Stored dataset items
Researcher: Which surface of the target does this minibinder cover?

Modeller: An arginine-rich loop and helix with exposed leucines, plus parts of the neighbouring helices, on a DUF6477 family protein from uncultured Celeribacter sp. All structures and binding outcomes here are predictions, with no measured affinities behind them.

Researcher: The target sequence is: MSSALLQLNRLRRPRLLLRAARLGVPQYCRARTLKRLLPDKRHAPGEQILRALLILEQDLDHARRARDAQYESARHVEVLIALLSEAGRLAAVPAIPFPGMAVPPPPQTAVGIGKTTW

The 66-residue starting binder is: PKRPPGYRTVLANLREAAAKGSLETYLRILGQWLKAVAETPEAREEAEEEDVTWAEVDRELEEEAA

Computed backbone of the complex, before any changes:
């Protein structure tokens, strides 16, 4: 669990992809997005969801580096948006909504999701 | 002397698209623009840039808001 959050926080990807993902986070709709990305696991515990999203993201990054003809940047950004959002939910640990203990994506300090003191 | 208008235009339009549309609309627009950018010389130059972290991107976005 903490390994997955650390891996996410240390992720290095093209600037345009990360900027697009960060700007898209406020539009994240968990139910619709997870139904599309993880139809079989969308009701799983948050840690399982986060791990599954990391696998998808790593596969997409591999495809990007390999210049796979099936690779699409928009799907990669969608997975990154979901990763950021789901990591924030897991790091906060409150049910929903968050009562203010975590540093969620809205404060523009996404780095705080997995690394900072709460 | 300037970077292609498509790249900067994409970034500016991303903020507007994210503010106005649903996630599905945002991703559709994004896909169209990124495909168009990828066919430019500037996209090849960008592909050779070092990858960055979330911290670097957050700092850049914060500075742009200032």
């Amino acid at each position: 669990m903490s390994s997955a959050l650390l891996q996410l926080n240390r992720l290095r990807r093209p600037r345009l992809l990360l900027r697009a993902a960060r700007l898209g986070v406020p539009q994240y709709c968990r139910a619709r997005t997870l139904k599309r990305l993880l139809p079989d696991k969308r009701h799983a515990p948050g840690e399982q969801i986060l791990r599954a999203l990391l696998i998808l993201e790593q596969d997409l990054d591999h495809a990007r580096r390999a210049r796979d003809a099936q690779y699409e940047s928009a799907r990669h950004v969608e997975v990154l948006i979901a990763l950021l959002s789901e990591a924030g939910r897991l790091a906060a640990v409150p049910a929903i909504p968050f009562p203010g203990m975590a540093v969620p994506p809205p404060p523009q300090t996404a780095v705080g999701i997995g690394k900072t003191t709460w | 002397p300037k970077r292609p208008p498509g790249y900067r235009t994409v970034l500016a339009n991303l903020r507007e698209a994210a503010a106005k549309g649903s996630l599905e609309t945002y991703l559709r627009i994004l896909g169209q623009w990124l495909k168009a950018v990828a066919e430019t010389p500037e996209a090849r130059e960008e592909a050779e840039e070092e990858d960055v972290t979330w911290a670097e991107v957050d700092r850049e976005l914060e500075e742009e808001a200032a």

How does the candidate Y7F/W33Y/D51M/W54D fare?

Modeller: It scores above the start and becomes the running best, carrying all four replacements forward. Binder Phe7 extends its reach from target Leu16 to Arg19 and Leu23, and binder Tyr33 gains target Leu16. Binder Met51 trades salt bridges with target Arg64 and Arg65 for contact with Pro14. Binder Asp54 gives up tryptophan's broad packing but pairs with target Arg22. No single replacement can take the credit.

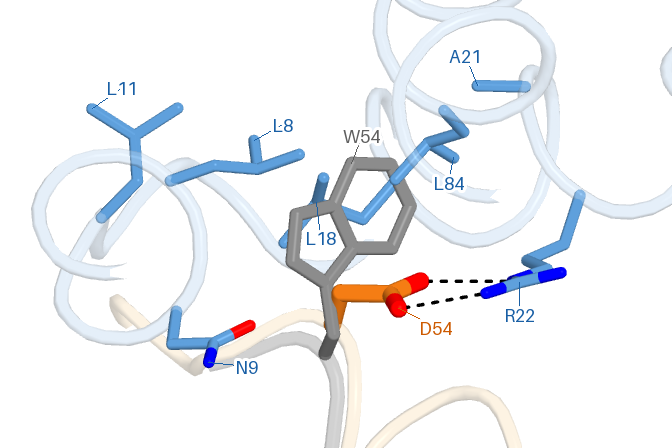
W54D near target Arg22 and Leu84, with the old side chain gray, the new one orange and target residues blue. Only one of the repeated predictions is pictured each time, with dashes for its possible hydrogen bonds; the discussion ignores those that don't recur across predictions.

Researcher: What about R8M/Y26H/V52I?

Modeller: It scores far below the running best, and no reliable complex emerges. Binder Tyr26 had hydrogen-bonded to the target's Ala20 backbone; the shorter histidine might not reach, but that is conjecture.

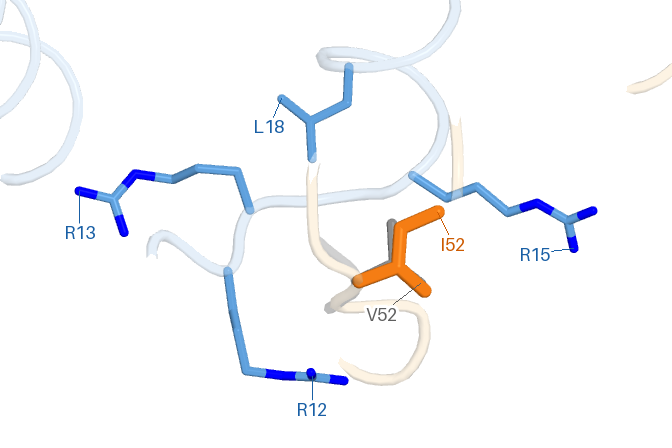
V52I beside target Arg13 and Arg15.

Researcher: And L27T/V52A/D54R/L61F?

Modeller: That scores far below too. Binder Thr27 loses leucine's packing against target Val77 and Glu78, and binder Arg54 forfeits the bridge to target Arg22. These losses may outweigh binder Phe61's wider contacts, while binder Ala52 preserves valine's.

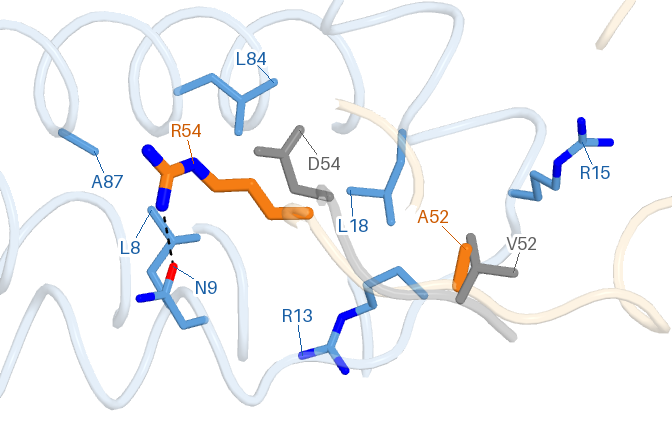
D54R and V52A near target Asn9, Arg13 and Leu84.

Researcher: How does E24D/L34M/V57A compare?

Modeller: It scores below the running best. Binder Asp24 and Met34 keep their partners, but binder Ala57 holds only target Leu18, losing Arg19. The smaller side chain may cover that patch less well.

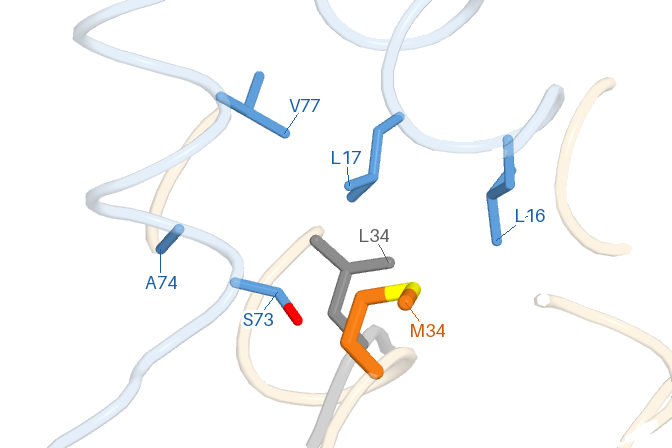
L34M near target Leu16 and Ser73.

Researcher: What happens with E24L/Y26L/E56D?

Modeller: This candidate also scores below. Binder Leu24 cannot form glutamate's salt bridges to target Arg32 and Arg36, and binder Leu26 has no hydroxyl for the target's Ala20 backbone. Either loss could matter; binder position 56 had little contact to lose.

* _REQUIREMENT_
The records must be copied with no word altered, and without their pictures.

* _YOUR RESPONSE_
Researcher: Which surface of the target does this minibinder cover?

Modeller: An arginine-rich loop and helix with exposed leucines, plus parts of the neighbouring helices, on a DUF6477 family protein from uncultured Celeribacter sp. All structures and binding outcomes here are predictions, with no measured affinities behind them.

Researcher: The target sequence is: MSSALLQLNRLRRPRLLLRAARLGVPQYCRARTLKRLLPDKRHAPGEQILRALLILEQDLDHARRARDAQYESARHVEVLIALLSEAGRLAAVPAIPFPGMAVPPPPQTAVGIGKTTW

The 66-residue starting binder is: PKRPPGYRTVLANLREAAAKGSLETYLRILGQWLKAVAETPEAREEAEEEDVTWAEVDRELEEEAA

Computed backbone of the complex, before any changes:
């Protein structure tokens, strides 16, 4: 669990992809997005969801580096948006909504999701 | 002397698209623009840039808001 959050926080990807993902986070709709990305696991515990999203993201990054003809940047950004959002939910640990203990994506300090003191 | 208008235009339009549309609309627009950018010389130059972290991107976005 903490390994997955650390891996996410240390992720290095093209600037345009990360900027697009960060700007898209406020539009994240968990139910619709997870139904599309993880139809079989969308009701799983948050840690399982986060791990599954990391696998998808790593596969997409591999495809990007390999210049796979099936690779699409928009799907990669969608997975990154979901990763950021789901990591924030897991790091906060409150049910929903968050009562203010975590540093969620809205404060523009996404780095705080997995690394900072709460 | 300037970077292609498509790249900067994409970034500016991303903020507007994210503010106005649903996630599905945002991703559709994004896909169209990124495909168009990828066919430019500037996209090849960008592909050779070092990858960055979330911290670097957050700092850049914060500075742009200032």
């Amino acid at each position: 669990m903490s390994s997955a959050l650390l891996q996410l926080n240390r992720l290095r990807r093209p600037r345009l992809l990360l900027r697009a993902a960060r700007l898209g986070v406020p539009q994240y709709c968990r139910a619709r997005t997870l139904k599309r990305l993880l139809p079989d696991k969308r009701h799983a515990p948050g840690e399982q969801i986060l791990r599954a999203l990391l696998i998808l993201e790593q596969d997409l990054d591999h495809a990007r580096r390999a210049r796979d003809a099936q690779y699409e940047s928009a799907r990669h950004v969608e997975v990154l948006i979901a990763l950021l959002s789901e990591a924030g939910r897991l790091a906060a640990v409150p049910a929903i909504p968050f009562p203010g203990m975590a540093v969620p994506p809205p404060p523009q300090t996404a780095v705080g999701i997995g690394k900072t003191t709460w | 002397p300037k970077r292609p208008p498509g790249y900067r235009t994409v970034l500016a339009n991303l903020r507007e698209a994210a503010a106005k549309g649903s996630l599905e609309t945002y991703l559709r627009i994004l896909g169209q623009w990124l495909k168009a950018v990828a066919e430019t010389p500037e996209a090849r130059e960008e592909a050779e840039e070092e990858d960055v972290t979330w911290a670097e991107v957050d700092r850049e976005l914060e500075e742009e808001a200032a």

How does the candidate Y7F/W33Y/D51M/W54D fare?

Modeller: It scores above the start and becomes the running best, carrying all four replacements forward. Binder Phe7 extends its reach from target Leu16 to Arg19 and Leu23, and binder Tyr33 gains target Leu16. Binder Met51 trades salt bridges with target Arg64 and Arg65 for contact with Pro14. Binder Asp54 gives up tryptophan's broad packing but pairs with target Arg22. No single replacement can take the credit.

W54D near target Arg22 and Leu84, with the old side chain gray, the new one orange and target residues blue. Only one of the repeated predictions is pictured each time, with dashes for its possible hydrogen bonds; the discussion ignores those that don't recur across predictions.

Researcher: What about R8M/Y26H/V52I?

Modeller: It scores far below the running best, and no reliable complex emerges. Binder Tyr26 had hydrogen-bonded to the target's Ala20 backbone; the shorter histidine might not reach, but that is conjecture.

V52I beside target Arg13 and Arg15.

Researcher: And L27T/V52A/D54R/L61F?

Modeller: That scores far below too. Binder Thr27 loses leucine's packing against target Val77 and Glu78, and binder Arg54 forfeits the bridge to target Arg22. These losses may outweigh binder Phe61's wider contacts, while binder Ala52 preserves valine's.

D54R and V52A near target Asn9, Arg13 and Leu84.

Researcher: How does E24D/L34M/V57A compare?

Modeller: It scores below the running best. Binder Asp24 and Met34 keep their partners, but binder Ala57 holds only target Leu18, losing Arg19. The smaller side chain may cover that patch less well.

L34M near target Leu16 and Ser73.

Researcher: What happens with E24L/Y26L/E56D?

Modeller: This candidate also scores below. Binder Leu24 cannot form glutamate's salt bridges to target Arg32 and Arg36, and binder Leu26 has no hydroxyl for the target's Ala20 backbone. Either loss could matter; binder position 56 had little contact to lose.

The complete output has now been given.